The standard diet of one bowl of porridge for dinner is a short-term diet where I can will myself to suppress the hunger, but it becomes unbearable over time.
Instead, I changed my dinner to a bun (a piece of bread) with a bowl of congee. The rest is supplemented with apples, tomatoes, bananas and melons, which are satiating, low-calorie and tasty fruits.
I've managed to change my dinner habits because I don't get hungry at night, so I've been able to control the amount of food I eat for breakfast and lunch.
All issues on the agenda are "003", how to effectively lose weight.
Exercise and dietary control can actually be effective in losing weight.
But in the process of losing weight, to establish a new (weight loss life) habits that are not contrary to your habits.

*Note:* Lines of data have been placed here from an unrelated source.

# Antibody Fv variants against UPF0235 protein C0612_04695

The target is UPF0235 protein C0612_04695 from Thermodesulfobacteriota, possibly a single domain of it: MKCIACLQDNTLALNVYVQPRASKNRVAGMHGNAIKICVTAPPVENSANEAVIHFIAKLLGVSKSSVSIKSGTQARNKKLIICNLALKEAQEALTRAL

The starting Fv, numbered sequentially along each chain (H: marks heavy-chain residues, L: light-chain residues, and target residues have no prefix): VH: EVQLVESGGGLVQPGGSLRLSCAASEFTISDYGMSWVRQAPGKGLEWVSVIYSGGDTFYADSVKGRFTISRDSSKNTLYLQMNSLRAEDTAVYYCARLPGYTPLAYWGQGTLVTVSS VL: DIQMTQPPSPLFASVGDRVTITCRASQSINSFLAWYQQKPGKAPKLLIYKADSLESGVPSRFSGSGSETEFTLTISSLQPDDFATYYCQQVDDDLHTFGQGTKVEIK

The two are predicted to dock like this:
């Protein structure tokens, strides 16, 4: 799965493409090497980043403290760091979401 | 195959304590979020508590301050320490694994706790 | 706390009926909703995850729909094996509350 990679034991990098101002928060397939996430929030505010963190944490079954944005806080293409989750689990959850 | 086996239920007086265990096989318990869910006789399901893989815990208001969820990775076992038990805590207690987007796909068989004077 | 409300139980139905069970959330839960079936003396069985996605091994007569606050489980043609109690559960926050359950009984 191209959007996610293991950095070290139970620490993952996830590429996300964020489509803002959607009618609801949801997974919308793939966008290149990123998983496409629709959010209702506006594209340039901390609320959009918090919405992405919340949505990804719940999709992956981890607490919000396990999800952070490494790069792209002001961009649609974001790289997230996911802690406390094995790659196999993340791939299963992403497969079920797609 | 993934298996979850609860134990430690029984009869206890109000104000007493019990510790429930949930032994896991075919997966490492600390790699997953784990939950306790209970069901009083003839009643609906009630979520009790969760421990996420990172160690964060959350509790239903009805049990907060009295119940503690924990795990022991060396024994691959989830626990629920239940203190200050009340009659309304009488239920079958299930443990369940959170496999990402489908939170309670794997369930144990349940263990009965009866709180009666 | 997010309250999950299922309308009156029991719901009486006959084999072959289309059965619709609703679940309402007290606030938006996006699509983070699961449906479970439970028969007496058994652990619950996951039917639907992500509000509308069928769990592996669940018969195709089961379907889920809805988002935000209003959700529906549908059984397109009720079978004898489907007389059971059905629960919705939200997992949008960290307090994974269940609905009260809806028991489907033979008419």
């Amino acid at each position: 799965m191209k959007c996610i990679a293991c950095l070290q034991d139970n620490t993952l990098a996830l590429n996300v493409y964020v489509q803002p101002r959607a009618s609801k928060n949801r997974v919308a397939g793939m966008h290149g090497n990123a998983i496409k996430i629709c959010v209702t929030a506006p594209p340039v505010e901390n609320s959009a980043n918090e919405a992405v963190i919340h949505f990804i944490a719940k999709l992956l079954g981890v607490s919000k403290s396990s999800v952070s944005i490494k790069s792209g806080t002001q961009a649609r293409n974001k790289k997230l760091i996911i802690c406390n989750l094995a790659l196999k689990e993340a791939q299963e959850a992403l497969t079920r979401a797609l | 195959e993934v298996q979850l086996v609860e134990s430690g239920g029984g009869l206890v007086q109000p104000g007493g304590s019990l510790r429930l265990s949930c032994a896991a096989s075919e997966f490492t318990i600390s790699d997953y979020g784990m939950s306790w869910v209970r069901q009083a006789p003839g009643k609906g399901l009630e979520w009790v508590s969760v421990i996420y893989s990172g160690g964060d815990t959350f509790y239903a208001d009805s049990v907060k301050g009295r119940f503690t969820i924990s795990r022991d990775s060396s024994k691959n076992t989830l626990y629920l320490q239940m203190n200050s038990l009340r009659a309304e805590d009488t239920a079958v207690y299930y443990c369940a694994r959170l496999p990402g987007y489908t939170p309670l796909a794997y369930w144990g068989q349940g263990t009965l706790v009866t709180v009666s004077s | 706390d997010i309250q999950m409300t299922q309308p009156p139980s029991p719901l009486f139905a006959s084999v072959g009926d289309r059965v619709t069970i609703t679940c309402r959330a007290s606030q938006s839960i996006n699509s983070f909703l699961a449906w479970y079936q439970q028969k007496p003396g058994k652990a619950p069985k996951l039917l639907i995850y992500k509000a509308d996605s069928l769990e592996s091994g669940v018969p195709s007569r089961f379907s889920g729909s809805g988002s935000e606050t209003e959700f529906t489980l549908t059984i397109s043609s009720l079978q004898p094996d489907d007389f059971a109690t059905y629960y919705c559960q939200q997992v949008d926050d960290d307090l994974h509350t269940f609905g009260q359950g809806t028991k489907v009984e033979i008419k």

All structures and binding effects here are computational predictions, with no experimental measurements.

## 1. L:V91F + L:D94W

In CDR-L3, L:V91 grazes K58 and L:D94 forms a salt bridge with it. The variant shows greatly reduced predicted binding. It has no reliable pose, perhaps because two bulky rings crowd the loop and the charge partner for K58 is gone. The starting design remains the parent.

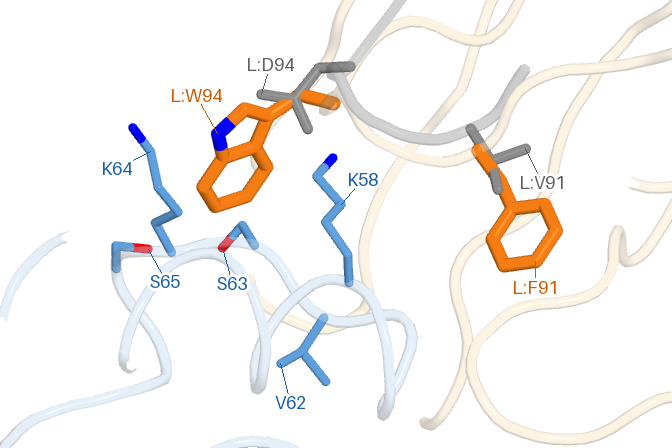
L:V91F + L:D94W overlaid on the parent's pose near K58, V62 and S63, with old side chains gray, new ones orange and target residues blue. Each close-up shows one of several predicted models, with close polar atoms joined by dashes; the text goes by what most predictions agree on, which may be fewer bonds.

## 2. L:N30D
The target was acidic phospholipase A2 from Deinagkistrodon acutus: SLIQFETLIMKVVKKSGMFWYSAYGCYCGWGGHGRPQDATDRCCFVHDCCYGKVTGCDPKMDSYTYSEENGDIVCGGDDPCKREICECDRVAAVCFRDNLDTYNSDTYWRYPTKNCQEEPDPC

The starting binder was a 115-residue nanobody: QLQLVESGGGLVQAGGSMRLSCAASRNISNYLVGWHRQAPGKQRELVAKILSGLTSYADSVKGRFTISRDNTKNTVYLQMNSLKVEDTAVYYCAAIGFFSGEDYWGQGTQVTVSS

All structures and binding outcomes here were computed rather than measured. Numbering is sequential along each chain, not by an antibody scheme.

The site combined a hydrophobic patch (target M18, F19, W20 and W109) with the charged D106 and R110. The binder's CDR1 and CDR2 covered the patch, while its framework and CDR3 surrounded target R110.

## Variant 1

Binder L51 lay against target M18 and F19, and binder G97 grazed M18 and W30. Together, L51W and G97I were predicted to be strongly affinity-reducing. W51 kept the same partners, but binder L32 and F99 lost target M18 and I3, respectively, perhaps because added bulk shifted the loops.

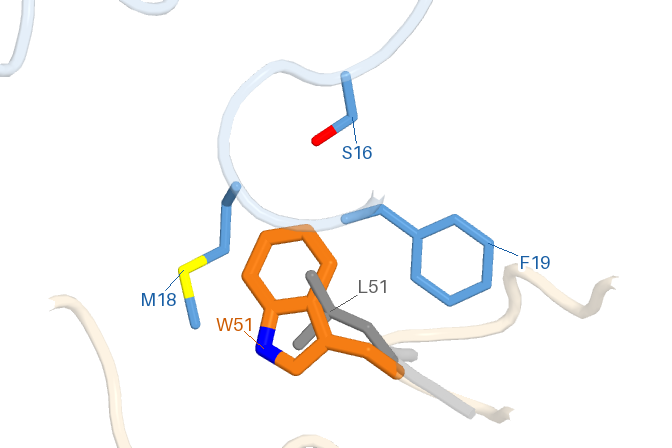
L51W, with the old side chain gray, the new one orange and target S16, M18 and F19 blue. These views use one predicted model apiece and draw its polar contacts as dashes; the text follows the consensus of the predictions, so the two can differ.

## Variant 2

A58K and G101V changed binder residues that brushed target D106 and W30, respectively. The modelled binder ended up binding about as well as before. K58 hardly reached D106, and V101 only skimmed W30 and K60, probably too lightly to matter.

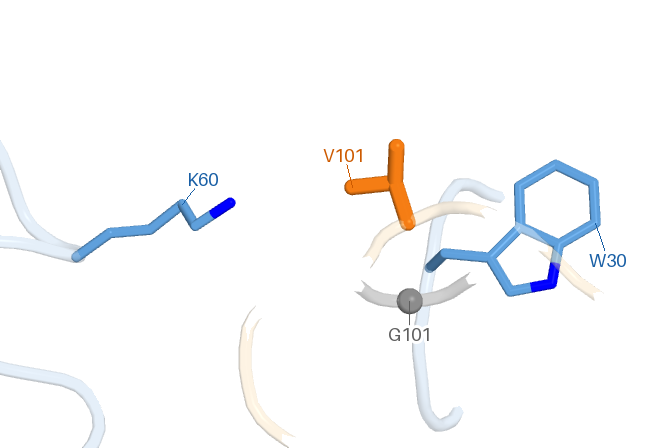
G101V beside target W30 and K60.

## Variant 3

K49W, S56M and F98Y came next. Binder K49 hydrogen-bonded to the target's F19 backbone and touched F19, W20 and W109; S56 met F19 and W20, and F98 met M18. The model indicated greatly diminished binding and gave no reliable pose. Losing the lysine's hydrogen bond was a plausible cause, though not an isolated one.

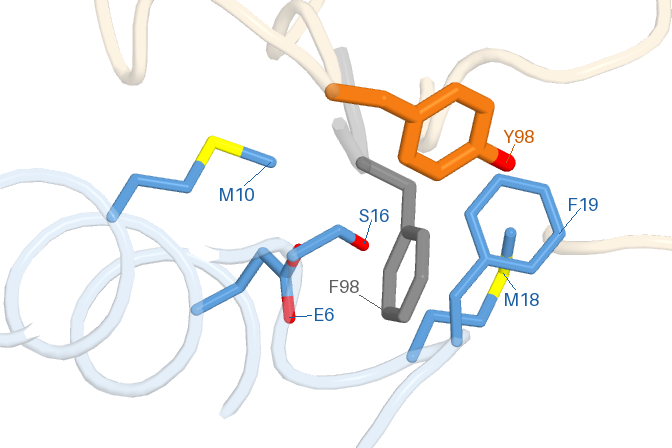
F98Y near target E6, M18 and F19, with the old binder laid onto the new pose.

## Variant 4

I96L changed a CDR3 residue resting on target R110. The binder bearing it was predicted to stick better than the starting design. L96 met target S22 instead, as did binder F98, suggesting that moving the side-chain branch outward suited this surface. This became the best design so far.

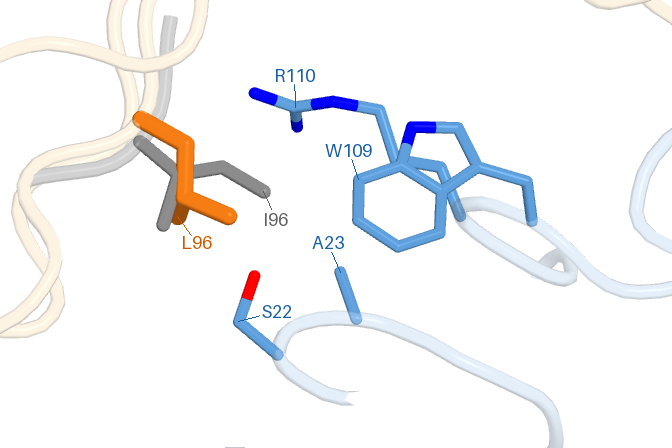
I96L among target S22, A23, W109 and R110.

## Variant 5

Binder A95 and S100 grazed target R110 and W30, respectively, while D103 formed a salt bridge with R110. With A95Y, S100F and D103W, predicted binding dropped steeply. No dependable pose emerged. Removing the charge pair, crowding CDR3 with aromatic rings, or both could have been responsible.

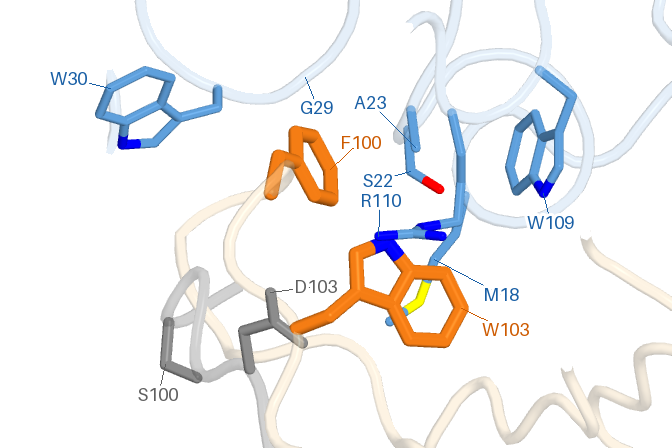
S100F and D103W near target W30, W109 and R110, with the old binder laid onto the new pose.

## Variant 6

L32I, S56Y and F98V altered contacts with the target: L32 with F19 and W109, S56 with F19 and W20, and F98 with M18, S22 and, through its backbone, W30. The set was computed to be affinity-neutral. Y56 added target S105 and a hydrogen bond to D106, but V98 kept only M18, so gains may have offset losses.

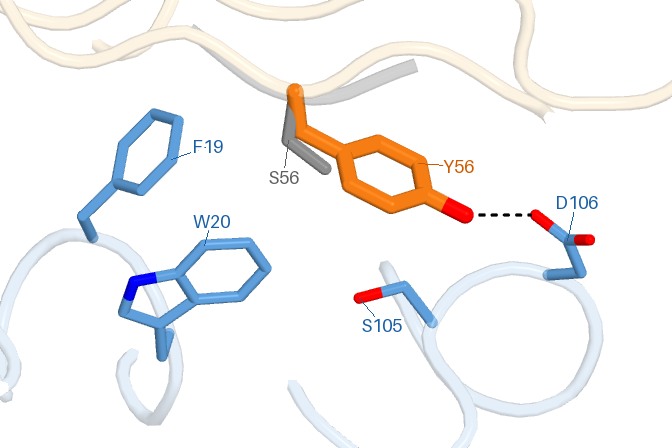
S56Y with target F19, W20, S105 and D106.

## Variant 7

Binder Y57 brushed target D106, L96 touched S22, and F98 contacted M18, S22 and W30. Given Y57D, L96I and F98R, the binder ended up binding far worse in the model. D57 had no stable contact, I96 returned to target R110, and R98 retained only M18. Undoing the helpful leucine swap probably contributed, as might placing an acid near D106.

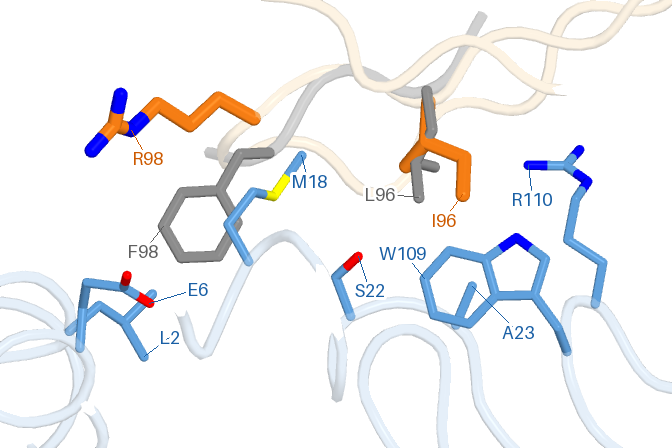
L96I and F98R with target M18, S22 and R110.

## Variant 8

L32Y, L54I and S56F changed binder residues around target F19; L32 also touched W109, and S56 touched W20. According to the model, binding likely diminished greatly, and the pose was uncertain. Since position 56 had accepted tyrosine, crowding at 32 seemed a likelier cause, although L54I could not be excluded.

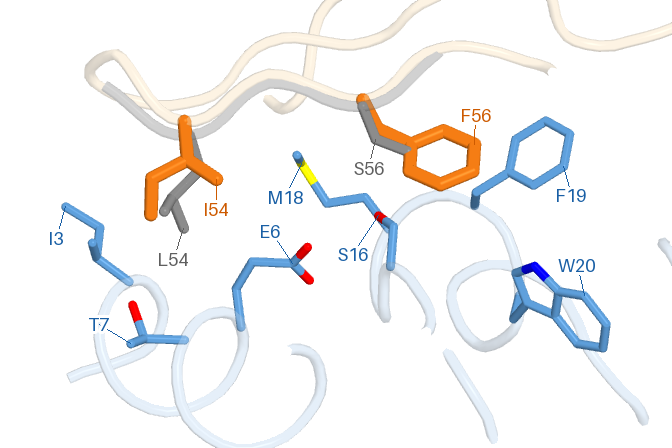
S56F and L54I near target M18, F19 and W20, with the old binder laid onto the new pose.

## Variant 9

Because everyone is different, this (weight loss lifestyle) habit that suits you needs to be discovered and improved by yourself.
Many diets, indeed, are very scientific, but he is not for you.
Because this method is in conflict with your habits, you do not resolve this conflict according to your own actual situation, the probability of rebound after weight loss is very high, weight loss is likely to become ineffective weight loss.
The above is a little bit of my weight loss experience, my biggest experience is not to use the most scientific weight loss methods, use the most suitable for you. If you agree with my point of view, please lift your finger, for me to point a praise it, thank you!